** Data to process follows **

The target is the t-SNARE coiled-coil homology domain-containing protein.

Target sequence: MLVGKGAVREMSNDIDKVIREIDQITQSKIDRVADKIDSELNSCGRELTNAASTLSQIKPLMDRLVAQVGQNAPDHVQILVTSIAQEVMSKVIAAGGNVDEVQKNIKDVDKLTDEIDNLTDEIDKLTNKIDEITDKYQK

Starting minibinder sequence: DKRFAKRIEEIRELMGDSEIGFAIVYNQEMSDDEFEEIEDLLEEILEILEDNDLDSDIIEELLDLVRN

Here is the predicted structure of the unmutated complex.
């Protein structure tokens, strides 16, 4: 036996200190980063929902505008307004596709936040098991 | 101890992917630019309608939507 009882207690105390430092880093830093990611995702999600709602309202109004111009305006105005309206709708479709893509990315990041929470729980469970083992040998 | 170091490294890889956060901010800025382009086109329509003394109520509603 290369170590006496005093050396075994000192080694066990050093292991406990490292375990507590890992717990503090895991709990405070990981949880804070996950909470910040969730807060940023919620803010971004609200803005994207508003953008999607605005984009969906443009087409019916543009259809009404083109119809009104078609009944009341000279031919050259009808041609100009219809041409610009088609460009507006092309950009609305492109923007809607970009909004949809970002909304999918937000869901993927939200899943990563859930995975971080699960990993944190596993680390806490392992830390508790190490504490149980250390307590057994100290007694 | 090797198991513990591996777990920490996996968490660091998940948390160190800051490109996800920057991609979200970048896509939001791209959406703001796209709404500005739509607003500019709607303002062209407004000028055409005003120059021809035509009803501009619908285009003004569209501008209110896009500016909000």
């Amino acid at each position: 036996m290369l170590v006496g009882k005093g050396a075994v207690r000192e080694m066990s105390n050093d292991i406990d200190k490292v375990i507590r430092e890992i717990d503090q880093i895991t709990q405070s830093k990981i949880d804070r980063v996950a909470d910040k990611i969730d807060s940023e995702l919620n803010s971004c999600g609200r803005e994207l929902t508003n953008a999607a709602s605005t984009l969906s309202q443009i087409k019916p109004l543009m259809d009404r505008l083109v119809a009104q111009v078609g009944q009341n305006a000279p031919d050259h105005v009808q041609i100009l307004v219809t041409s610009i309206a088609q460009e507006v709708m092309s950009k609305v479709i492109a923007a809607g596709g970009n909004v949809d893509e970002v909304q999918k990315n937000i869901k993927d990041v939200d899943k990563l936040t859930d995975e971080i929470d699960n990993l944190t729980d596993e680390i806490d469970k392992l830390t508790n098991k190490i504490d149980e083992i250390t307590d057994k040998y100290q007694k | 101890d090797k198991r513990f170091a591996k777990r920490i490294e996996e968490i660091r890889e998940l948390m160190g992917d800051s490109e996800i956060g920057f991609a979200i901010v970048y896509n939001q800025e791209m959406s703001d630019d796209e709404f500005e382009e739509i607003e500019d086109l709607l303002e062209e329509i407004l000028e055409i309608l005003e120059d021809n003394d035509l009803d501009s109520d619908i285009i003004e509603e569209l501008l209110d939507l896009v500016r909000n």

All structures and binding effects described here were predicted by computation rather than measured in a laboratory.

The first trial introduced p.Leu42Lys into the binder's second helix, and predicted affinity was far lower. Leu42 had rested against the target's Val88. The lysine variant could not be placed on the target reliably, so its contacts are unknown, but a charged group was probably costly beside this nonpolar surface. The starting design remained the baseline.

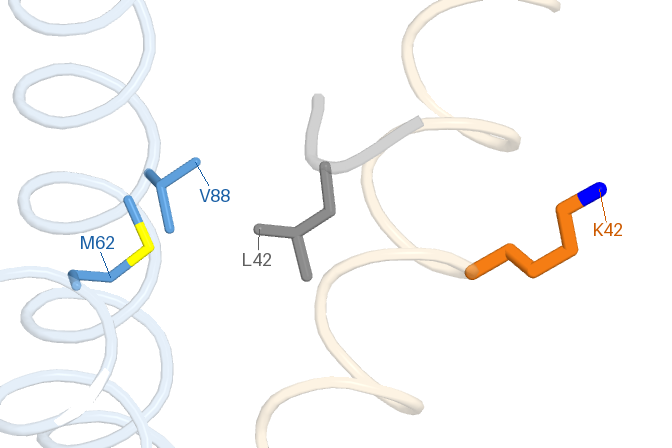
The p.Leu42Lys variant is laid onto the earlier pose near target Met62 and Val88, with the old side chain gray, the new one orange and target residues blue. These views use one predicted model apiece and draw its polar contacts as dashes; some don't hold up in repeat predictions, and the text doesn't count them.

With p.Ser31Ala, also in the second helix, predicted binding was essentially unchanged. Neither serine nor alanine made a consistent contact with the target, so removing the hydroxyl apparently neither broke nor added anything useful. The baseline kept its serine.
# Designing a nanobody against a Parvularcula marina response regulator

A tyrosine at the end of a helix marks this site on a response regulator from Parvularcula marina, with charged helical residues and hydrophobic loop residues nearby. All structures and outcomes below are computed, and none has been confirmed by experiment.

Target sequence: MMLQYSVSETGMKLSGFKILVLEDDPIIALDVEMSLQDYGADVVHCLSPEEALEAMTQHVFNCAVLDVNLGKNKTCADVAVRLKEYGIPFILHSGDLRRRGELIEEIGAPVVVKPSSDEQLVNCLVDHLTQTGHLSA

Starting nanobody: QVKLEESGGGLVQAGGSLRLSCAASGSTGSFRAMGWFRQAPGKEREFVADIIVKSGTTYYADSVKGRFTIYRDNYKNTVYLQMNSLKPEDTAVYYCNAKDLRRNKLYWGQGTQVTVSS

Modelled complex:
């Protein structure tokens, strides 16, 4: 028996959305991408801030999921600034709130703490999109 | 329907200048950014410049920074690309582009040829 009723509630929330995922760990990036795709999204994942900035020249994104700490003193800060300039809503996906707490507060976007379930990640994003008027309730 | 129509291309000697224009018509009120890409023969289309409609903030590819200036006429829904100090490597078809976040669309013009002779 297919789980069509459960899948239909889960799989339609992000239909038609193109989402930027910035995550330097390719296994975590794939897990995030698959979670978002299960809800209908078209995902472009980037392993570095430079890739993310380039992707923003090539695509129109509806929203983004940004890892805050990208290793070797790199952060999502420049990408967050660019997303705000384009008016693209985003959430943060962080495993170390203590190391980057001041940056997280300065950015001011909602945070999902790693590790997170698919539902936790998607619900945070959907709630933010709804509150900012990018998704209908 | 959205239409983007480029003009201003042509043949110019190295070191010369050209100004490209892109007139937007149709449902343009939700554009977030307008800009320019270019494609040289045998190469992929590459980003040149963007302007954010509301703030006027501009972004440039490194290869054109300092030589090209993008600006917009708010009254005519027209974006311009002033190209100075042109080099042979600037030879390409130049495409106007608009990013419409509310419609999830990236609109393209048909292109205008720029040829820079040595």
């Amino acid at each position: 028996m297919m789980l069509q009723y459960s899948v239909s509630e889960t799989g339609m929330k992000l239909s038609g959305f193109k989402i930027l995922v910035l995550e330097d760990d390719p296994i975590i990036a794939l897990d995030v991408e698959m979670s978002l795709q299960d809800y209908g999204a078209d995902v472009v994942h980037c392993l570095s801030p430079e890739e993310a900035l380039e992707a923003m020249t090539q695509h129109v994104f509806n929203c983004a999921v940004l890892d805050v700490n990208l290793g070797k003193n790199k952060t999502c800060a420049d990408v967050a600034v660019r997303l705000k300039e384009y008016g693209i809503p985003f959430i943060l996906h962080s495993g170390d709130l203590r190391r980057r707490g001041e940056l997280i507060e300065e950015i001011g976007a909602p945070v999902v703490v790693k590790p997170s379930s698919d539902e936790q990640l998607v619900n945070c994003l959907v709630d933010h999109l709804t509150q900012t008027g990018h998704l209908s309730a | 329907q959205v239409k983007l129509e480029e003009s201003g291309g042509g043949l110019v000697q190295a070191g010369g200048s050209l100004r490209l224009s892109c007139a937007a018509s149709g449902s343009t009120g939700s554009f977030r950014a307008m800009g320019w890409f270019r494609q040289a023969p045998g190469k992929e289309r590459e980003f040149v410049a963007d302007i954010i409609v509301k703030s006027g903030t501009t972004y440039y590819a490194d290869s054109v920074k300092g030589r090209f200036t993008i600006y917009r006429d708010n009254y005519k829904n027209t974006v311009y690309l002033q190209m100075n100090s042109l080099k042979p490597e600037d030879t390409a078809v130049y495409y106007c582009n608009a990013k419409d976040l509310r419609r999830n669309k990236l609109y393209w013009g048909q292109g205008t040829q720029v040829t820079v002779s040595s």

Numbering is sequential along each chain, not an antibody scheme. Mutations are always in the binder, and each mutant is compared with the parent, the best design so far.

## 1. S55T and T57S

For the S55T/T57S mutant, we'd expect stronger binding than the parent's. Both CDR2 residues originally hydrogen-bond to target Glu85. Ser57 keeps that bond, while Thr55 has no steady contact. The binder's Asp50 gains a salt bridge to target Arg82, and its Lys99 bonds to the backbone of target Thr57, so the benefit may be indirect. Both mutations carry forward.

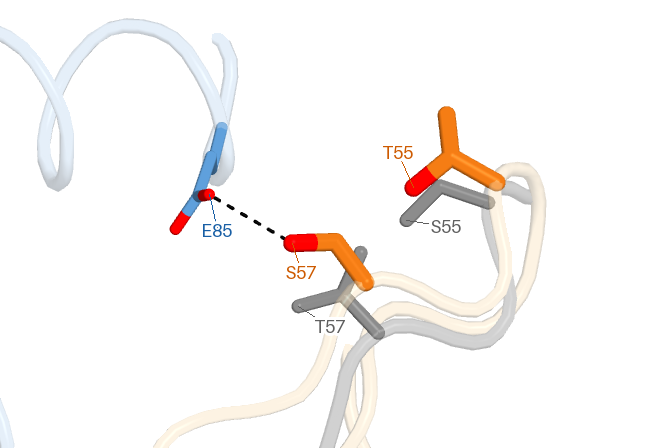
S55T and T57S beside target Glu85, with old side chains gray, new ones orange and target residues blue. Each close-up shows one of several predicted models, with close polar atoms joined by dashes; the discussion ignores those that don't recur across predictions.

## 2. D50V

** End of Data to process **

Retype every line up to and including the one that contains "Here is the", beginning at the first line of the records, with no edits.

▶ _Output below_:
The target is the t-SNARE coiled-coil homology domain-containing protein.

Target sequence: MLVGKGAVREMSNDIDKVIREIDQITQSKIDRVADKIDSELNSCGRELTNAASTLSQIKPLMDRLVAQVGQNAPDHVQILVTSIAQEVMSKVIAAGGNVDEVQKNIKDVDKLTDEIDNLTDEIDKLTNKIDEITDKYQK

Starting minibinder sequence: DKRFAKRIEEIRELMGDSEIGFAIVYNQEMSDDEFEEIEDLLEEILEILEDNDLDSDIIEELLDLVRN

Here is the predicted structure of the unmutated complex.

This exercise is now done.